Materi disampaikan secara interaktif melalui presentasi, video, dan praktik langsung, seperti membuat pot tanaman dari galon bekas atau kotak tisu dari stik es krim. Antusiasme peserta terlihat dari diskusi aktif dan pertanyaan yang diajukan selama sesi.
Surakarta merupakan wilayah rentan bencana, seperti banjir dan tanah longsor, sehingga upaya pengurangan sampah dan daur ulang menjadi langkah preventif yang penting.
Melalui pelatihan ini, relawan SIBAT tidak hanya belajar mengurangi dampak lingkungan, tetapi juga mengubah sampah menjadi produk bernilai ekonomi.
Misalnya, sampah anorganik seperti botol plastik atau galon air dimanfaatkan kembali sebagai bahan kerajinan yang bisa dijual, menciptakan peluang usaha baru.

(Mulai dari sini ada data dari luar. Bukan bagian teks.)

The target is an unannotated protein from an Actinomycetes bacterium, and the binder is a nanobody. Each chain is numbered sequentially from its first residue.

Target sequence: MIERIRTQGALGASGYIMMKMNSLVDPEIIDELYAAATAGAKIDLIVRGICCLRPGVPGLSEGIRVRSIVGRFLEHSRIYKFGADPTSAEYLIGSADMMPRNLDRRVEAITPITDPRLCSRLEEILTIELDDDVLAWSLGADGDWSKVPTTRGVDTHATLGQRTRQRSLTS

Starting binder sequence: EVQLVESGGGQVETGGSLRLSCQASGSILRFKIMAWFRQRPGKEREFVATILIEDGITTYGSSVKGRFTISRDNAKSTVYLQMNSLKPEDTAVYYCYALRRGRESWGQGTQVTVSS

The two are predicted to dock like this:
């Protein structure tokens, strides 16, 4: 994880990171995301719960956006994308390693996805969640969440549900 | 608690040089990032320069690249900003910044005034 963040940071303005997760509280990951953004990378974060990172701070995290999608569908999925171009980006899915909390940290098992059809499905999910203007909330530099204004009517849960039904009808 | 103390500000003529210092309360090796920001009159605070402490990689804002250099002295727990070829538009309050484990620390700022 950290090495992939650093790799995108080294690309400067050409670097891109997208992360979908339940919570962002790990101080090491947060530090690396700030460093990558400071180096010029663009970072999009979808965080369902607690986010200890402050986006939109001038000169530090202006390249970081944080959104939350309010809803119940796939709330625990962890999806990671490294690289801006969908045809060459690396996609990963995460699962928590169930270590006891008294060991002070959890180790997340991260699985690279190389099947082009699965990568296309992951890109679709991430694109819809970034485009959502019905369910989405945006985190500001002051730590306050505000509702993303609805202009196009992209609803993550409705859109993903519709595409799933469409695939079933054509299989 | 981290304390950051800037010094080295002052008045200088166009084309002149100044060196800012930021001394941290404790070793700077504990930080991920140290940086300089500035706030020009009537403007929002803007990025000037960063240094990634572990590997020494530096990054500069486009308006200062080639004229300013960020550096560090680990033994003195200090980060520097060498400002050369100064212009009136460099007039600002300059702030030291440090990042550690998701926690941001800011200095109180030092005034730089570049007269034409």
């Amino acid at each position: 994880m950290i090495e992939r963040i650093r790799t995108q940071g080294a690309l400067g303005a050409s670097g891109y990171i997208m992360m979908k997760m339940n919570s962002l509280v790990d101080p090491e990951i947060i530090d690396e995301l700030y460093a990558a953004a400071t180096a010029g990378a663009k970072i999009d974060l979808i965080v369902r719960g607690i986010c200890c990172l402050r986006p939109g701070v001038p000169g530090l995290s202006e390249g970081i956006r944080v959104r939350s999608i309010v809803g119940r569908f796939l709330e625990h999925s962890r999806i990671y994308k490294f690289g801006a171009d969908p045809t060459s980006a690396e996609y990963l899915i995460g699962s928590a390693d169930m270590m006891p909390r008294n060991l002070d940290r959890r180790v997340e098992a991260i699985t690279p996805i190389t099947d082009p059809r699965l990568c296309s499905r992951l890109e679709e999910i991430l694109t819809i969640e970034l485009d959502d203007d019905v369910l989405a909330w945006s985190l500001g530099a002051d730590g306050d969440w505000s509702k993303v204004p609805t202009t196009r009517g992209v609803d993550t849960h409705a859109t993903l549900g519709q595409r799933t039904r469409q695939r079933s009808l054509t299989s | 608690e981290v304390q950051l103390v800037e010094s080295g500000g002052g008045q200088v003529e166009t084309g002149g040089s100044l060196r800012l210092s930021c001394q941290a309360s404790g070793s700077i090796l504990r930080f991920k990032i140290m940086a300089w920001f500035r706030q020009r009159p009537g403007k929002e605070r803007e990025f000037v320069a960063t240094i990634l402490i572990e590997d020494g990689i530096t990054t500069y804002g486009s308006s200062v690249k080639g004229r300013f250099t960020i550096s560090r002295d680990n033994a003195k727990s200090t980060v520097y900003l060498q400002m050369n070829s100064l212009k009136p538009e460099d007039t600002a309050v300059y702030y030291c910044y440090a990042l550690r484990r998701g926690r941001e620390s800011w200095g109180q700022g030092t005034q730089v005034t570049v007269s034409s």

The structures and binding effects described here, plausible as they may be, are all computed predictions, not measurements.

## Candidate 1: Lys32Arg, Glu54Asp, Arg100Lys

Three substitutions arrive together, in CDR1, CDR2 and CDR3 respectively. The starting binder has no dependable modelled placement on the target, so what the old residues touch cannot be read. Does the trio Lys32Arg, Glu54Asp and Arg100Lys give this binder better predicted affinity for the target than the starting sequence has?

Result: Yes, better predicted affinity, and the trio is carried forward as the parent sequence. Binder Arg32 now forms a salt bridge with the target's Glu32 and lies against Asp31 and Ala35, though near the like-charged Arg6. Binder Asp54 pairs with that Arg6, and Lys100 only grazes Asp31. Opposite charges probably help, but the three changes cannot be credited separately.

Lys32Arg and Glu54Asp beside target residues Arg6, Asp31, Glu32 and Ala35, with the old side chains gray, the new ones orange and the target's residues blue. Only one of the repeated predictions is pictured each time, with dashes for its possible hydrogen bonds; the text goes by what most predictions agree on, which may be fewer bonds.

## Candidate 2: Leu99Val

Baca Juga: Pilihan Terbaik untuk Menerbitkan Karyamu Menjadi Buku Ber-ISBN
Hasil evaluasi menunjukkan peningkatan signifikan dalam pemahaman peserta. Sebanyak 100% peserta menguasai konsep green economy, sementara 91% mampu mempraktikkan pemilahan sampah dan pembuatan kerajinan.

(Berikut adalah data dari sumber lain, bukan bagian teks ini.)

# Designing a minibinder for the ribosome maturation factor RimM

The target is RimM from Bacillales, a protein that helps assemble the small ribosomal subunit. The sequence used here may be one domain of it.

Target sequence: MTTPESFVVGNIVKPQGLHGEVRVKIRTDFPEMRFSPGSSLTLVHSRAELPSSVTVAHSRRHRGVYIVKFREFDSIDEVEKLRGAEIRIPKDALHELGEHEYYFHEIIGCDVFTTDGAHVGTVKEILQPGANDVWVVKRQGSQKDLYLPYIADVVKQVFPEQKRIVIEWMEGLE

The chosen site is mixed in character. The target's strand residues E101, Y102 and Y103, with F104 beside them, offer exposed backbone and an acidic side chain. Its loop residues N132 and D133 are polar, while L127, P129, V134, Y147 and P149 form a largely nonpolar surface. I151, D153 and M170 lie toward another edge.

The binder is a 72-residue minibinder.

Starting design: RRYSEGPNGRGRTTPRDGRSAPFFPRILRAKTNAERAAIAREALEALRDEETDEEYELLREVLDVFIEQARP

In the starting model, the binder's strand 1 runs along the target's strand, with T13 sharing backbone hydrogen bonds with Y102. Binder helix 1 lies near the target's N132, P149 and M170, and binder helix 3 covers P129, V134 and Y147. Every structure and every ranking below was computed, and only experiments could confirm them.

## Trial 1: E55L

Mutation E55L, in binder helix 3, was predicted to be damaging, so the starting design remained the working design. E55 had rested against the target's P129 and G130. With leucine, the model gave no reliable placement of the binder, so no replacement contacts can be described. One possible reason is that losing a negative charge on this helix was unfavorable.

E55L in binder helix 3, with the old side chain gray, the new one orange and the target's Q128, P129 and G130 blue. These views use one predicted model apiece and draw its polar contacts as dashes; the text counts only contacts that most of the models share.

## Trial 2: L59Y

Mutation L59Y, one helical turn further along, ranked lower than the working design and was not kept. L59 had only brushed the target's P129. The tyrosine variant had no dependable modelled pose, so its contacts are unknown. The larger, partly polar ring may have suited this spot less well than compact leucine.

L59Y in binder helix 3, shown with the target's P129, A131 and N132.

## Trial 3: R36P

Angka ini menunjukkan bahwa pendekatan teoritis dan praktis yang digunakan dalam pelatihan efektif. Selain itu, beberapa peserta bahkan mulai merencanakan ide bisnis berbasis daur ulang, menandakan potensi jangka panjang dari kegiatan ini.
Namun, tantangan tetap ada. Mayoritas peserta masih belum terbiasa dengan praktik ekonomi ramah lingkungan dalam kehidupan sehari-hari. Kurangnya kebiasaan dan pengetahuan mendalam menjadi penghalang utama.

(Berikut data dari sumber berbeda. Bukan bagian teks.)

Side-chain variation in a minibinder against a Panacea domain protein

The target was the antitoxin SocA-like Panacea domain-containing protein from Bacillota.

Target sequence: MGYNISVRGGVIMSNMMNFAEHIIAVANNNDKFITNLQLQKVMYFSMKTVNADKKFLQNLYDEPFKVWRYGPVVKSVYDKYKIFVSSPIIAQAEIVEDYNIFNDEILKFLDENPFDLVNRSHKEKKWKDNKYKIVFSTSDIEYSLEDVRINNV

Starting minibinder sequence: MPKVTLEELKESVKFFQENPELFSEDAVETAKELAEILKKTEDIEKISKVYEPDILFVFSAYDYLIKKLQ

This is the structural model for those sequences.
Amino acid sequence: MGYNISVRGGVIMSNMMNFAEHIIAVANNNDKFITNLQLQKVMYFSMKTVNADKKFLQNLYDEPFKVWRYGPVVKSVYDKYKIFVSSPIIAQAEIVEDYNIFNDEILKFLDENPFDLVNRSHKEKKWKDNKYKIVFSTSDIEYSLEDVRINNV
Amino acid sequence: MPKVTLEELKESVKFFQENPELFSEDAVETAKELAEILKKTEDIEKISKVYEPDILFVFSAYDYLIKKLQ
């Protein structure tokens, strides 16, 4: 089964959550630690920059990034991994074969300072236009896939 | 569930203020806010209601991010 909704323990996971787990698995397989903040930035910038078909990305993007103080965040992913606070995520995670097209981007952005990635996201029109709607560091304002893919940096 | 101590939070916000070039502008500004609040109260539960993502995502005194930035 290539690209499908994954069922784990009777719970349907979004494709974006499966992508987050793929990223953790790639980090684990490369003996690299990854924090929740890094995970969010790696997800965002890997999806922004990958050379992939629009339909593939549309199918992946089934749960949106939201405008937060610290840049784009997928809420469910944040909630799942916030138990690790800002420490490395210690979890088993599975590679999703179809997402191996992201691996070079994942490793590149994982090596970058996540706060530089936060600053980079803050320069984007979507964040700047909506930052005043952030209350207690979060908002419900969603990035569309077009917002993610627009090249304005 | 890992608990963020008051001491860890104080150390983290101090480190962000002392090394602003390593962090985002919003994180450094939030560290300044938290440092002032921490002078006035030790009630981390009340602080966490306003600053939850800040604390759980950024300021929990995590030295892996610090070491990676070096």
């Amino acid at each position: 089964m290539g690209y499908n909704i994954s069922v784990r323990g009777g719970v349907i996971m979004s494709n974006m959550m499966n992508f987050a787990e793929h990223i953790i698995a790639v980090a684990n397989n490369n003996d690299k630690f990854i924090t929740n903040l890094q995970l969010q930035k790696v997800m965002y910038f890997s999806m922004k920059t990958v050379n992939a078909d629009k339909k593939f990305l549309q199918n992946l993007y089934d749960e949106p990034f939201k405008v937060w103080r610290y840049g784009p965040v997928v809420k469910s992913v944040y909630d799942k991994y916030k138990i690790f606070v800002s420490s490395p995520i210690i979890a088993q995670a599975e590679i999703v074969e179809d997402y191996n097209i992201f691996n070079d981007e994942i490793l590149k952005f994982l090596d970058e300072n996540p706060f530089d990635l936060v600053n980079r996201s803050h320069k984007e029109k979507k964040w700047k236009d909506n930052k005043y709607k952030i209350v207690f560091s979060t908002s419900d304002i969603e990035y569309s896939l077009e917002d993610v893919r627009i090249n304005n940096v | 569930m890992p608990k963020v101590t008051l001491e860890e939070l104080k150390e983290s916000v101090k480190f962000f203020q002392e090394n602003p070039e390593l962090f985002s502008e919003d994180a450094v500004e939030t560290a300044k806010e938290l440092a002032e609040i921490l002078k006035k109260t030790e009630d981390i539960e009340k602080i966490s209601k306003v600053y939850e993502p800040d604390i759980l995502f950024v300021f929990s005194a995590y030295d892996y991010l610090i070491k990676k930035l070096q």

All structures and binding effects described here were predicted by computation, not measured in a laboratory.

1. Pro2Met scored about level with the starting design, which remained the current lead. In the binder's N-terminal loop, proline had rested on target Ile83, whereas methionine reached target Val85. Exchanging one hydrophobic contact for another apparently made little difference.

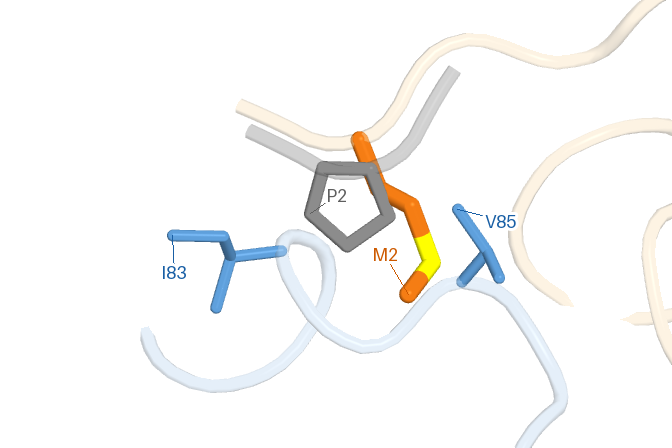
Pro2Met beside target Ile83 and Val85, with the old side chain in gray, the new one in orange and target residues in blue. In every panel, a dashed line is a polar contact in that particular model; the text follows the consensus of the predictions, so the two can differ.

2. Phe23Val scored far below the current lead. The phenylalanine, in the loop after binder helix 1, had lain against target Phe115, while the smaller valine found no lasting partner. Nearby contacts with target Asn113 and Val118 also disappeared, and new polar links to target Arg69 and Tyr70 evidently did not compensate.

Untuk itu, peserta merekomendasikan adanya tindak lanjut, seperti pendampingan berkala atau lokakarya lanjutan, agar keterampilan yang telah dipelajari dapat terus dikembangkan dan diimplementasikan.
Pelatihan ini juga menyoroti pentingnya kolaborasi antar-pemangku kepentingan. Dukungan dari PMI Surakarta, mitra daur ulang seperti RAPEL.ID, dan akademisi Politeknik Akbara menjadi kunci keberhasilan kegiatan.
Sinergi semacam ini perlu diperluas ke komunitas lain agar dampaknya lebih masif. Selain itu, sosialisasi green economy melalui media atau kampanye publik bisa menjadi langkah berikutnya untuk menjangkau masyarakat lebih luas.
Ekonomi ramah lingkungan bukan sekadar tren, melainkan kebutuhan mendesak di tengah krisis iklim dan lingkungan. Pelatihan bagi relawan SIBAT PMI Surakarta membuktikan bahwa dengan pendekatan yang tepat, masyarakat bisa diajak untuk berpartisipasi aktif dalam gerakan berkelanjutan.
Langkah kecil seperti daur ulang atau pembuatan kerajinan dari sampah, jika dilakukan secara kolektif, dapat memberikan dampak besar bagi lingkungan dan perekonomian lokal.
Ke depan, inisiatif serupa perlu diduplikasi di berbagai daerah, dengan menyesuaikan konteks lokal dan melibatkan lebih banyak pihak.
Dengan demikian, transisi menuju ekonomi hijau tidak hanya menjadi wacana, tetapi juga aksi nyata yang mampu mengubah pola pikir dan perilaku masyarakat menuju kehidupan yang lebih berkelanjutan.